Geo-Politik
Negosiasi Pedoman Laut China Selatan antara China-ASEAN Masuki Tahap Krusial
Menteri Luar Negeri China Wang Yi menyatakan bahwa perundingan Code of Conduct (COC) atau Pedoman Tata Perilaku di Laut China Selatan antara China dan ASEAN telah memasuki tahap krusial, dengan harapan dapat diselesaikan pada tahun 2026. Pernyataan ini disampaikan di tengah kepemimpinan Filipina sebagai Ketua ASEAN yang menjadikan percepatan COC sebagai prioritas. Wang Yi menggambarkan narasi dominan di kawasan sebagai 'perdamaian, kerja sama, dan persahabatan', dengan menyebut sejumlah kerja sama praktis seperti pembahasan pengembangan bersama dengan Indonesia dan dialog maritim dengan Malaysia. Namun, klaim sepihak China yang bertentangan dengan putusan Mahkamah Arbitrase 2016 tetap menjadi duri dalam daging.

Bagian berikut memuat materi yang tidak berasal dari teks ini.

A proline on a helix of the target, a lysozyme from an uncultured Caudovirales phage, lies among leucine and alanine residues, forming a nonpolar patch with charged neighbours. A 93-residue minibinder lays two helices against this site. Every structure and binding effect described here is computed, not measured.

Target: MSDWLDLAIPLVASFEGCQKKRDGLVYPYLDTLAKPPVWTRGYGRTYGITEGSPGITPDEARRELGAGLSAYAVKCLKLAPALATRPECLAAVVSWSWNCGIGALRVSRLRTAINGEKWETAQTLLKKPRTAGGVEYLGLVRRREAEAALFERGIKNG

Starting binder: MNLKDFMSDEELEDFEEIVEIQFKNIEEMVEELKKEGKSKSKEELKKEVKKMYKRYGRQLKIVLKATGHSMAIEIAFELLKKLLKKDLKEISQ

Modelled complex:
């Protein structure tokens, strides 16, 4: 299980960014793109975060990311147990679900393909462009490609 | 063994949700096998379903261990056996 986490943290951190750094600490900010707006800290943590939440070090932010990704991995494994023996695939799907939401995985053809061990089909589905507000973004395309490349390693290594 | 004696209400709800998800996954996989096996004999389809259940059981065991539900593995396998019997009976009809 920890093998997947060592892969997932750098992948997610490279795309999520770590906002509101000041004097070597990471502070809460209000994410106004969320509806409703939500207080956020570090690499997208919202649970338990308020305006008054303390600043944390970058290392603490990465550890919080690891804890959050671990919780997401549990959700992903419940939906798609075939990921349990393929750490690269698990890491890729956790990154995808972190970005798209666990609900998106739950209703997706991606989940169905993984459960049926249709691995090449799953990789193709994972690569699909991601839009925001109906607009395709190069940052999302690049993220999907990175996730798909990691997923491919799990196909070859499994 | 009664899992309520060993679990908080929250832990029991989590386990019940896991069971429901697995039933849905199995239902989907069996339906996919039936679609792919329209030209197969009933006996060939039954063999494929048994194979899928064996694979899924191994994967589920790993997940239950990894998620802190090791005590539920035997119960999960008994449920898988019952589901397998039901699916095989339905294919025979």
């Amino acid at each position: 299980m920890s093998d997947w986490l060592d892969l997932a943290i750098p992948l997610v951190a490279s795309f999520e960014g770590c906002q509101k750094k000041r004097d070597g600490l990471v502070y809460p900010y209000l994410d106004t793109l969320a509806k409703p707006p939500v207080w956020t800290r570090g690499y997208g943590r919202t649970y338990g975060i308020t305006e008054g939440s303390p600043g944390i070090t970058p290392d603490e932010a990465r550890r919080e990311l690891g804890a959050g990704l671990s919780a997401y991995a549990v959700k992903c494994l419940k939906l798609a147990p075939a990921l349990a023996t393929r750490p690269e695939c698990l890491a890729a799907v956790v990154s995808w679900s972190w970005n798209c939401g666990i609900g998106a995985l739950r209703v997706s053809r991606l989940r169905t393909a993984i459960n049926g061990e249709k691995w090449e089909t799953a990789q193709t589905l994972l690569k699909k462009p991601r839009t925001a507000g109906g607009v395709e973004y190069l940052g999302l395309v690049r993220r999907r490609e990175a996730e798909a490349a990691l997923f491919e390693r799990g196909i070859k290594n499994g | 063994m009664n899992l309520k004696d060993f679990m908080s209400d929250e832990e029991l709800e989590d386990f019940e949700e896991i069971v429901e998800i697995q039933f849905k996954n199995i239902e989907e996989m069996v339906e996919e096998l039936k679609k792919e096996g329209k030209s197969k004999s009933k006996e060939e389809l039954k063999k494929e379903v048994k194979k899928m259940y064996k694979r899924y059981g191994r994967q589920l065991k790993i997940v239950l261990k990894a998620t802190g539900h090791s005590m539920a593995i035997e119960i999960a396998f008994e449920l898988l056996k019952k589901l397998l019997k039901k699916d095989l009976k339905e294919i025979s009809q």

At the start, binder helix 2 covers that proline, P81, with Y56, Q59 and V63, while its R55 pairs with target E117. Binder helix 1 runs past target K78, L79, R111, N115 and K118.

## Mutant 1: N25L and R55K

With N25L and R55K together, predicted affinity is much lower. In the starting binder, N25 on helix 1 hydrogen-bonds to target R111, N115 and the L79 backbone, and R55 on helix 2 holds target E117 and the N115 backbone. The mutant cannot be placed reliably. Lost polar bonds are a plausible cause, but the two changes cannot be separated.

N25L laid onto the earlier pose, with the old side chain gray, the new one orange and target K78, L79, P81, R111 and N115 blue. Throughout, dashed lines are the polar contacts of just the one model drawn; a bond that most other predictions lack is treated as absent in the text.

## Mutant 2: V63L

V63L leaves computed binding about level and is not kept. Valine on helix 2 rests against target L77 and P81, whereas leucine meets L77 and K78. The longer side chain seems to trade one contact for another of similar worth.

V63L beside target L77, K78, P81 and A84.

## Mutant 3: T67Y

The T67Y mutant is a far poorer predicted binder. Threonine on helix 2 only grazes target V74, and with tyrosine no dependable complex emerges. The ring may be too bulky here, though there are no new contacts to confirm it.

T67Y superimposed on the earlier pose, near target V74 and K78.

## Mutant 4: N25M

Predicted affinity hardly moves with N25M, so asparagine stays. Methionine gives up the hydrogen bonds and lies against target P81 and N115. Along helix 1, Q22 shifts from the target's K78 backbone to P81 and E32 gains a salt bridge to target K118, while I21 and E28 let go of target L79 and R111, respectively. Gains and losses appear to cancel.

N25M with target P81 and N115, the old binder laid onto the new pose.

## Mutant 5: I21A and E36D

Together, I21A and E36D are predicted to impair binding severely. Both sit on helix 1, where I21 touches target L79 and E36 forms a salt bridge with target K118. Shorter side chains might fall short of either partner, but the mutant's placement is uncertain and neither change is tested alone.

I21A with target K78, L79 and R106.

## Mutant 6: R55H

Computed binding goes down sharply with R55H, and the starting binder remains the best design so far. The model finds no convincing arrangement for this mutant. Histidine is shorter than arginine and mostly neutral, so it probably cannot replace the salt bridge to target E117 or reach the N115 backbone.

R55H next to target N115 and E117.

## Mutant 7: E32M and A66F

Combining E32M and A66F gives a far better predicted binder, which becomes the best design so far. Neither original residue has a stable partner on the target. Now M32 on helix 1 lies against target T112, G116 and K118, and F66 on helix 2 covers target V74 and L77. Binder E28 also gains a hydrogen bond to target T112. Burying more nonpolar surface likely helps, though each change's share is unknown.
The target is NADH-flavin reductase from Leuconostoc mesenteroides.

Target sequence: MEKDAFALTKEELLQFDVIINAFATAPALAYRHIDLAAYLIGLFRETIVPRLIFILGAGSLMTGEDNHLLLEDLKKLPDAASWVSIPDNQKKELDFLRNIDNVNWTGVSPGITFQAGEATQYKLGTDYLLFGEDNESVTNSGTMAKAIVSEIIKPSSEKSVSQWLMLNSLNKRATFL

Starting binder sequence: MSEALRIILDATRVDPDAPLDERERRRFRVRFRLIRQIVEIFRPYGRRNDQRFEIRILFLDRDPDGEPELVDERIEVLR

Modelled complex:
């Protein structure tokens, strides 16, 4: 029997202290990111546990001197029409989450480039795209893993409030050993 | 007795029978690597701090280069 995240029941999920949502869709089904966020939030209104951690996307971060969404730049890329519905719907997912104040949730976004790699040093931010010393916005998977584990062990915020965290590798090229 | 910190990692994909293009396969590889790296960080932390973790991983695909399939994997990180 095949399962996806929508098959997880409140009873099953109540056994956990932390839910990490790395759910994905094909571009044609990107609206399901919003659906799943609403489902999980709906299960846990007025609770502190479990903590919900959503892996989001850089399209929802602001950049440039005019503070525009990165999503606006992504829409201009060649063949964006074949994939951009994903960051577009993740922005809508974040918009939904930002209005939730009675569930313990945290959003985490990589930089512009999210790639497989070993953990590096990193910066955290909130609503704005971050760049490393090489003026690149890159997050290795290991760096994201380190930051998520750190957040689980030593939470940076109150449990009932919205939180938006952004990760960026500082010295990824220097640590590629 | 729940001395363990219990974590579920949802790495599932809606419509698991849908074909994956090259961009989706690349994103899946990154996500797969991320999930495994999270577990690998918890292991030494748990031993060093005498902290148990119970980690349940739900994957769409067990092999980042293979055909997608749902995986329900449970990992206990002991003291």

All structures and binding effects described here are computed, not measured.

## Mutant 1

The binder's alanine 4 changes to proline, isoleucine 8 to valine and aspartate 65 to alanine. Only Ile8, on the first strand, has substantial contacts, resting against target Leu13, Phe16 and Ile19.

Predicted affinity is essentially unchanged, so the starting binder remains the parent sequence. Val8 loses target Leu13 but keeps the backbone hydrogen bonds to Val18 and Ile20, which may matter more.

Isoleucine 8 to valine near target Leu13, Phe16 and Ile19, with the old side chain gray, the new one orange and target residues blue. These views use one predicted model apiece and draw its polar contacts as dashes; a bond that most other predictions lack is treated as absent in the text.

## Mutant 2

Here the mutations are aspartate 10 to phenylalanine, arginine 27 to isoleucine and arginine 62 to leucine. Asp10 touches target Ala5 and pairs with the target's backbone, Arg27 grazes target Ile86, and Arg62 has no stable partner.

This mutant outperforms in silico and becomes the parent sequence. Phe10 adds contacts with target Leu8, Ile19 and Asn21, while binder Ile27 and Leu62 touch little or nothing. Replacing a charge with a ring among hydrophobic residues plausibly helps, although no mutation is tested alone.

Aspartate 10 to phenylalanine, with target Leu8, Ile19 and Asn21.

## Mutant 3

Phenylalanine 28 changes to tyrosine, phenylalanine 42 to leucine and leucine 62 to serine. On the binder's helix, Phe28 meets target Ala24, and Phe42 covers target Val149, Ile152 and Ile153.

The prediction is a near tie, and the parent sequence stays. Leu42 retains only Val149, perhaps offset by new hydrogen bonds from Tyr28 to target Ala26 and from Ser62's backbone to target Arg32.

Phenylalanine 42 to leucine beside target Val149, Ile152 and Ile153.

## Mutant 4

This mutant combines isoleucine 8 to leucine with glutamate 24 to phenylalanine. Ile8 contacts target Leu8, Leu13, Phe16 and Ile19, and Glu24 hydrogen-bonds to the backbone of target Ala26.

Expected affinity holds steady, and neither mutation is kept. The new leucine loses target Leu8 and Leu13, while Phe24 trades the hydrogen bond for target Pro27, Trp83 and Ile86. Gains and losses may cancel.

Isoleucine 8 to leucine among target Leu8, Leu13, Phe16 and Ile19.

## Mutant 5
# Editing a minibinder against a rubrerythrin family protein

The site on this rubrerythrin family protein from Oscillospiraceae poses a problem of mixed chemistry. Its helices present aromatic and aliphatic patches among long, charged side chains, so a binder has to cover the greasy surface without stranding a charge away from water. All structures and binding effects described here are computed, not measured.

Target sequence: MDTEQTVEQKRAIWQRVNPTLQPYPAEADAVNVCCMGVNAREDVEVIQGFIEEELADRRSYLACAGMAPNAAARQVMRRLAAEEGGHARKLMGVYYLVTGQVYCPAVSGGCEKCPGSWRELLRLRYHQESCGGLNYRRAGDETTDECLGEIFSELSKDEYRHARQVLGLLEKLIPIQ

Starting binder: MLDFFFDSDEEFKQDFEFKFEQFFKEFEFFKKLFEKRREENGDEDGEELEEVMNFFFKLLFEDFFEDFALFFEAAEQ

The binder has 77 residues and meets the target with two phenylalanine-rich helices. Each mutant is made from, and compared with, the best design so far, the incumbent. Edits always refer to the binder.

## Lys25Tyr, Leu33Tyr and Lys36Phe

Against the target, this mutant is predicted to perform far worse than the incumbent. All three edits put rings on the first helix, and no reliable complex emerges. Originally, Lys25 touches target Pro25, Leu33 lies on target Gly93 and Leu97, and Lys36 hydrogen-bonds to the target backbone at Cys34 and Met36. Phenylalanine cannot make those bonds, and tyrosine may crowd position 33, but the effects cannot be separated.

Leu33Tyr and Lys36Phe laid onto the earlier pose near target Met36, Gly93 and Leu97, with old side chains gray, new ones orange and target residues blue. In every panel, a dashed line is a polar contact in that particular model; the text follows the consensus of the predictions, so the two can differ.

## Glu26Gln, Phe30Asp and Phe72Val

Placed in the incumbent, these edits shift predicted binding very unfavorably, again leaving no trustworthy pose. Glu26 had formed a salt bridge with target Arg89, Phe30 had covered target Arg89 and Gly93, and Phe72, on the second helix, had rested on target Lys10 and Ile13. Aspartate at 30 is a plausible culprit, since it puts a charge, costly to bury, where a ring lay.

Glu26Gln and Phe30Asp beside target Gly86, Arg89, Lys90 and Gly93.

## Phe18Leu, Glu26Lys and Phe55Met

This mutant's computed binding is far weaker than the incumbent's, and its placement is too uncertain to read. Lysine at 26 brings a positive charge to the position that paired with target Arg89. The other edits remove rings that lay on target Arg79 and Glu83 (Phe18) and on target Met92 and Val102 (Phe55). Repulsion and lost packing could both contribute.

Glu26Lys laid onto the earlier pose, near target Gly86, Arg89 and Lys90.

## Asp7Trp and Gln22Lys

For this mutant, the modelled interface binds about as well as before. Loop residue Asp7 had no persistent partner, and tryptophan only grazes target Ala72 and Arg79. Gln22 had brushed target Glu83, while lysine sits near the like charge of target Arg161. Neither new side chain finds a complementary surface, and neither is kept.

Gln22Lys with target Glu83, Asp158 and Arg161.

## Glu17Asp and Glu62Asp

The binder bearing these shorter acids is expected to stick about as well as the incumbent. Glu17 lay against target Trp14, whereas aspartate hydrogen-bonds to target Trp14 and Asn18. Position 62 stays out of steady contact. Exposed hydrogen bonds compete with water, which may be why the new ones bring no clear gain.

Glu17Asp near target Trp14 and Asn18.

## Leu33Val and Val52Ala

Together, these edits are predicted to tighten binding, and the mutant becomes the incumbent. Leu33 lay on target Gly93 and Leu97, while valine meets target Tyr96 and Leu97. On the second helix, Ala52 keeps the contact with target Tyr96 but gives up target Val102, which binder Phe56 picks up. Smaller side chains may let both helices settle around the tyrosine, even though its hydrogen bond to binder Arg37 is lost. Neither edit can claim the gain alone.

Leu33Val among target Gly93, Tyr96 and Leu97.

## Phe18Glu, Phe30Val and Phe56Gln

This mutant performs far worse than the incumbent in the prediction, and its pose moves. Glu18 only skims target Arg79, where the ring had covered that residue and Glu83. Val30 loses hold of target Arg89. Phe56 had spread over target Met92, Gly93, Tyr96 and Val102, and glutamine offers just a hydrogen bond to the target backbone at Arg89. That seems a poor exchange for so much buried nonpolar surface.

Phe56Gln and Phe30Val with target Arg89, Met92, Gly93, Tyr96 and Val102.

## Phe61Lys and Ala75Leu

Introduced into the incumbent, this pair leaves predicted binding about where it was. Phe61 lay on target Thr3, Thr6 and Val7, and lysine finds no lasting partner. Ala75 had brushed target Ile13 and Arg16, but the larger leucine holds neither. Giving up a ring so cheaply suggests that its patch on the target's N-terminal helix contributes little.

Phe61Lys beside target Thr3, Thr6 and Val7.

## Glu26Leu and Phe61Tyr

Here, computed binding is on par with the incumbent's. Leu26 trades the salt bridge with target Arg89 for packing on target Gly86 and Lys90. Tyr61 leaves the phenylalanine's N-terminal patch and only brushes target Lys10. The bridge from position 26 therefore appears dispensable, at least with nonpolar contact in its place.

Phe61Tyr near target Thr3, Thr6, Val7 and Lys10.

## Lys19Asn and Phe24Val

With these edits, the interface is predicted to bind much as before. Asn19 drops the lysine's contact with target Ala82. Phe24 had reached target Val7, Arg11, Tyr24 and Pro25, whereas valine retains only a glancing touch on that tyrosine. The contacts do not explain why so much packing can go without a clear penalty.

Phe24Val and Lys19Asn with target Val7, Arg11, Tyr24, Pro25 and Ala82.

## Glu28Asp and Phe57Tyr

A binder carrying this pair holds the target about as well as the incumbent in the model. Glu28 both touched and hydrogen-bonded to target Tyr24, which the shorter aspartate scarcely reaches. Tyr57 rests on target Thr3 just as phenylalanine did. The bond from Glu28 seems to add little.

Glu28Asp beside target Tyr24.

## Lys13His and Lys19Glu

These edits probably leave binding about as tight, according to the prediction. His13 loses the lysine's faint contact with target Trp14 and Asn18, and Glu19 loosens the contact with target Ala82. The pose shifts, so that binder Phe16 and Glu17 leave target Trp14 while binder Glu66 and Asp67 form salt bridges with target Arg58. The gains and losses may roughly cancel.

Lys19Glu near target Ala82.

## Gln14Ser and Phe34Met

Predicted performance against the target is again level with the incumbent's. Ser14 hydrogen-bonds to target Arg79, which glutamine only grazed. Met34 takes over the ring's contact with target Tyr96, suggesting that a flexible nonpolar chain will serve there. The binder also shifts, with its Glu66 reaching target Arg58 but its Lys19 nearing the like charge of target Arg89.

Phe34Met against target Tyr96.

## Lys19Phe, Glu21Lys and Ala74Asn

Dinamika ini mencerminkan tarik-ulur antara keinginan ASEAN untuk memiliki instrumen hukum yang mengikat untuk mencegah insiden dan mengelola sengketa, dengan strategi China yang mungkin bertujuan untuk mengonsolidasikan pengaruhnya melalui proses yang dikendalikan. Posisi Indonesia sebagai negara kepulauan yang juga memiliki tumpang tindih klaim dengan Zona Ekonomi Eksklusif (ZEE) China di sekitar Natuna menjadi sangat krusial. Keteguhan Indonesia dalam mempertahankan kedaulatan dan hak berdaulat di ZEE-nya, sambil tetap aktif mendorong finalisasi COC yang efektif dan sesuai dengan UNCLOS, adalah kunci. Proses COC menjadi ujian nyata bagi sentralitas ASEAN dan kemampuannya untuk mempertahankan kekompakan di tengah tekanan dari kekuatan besar.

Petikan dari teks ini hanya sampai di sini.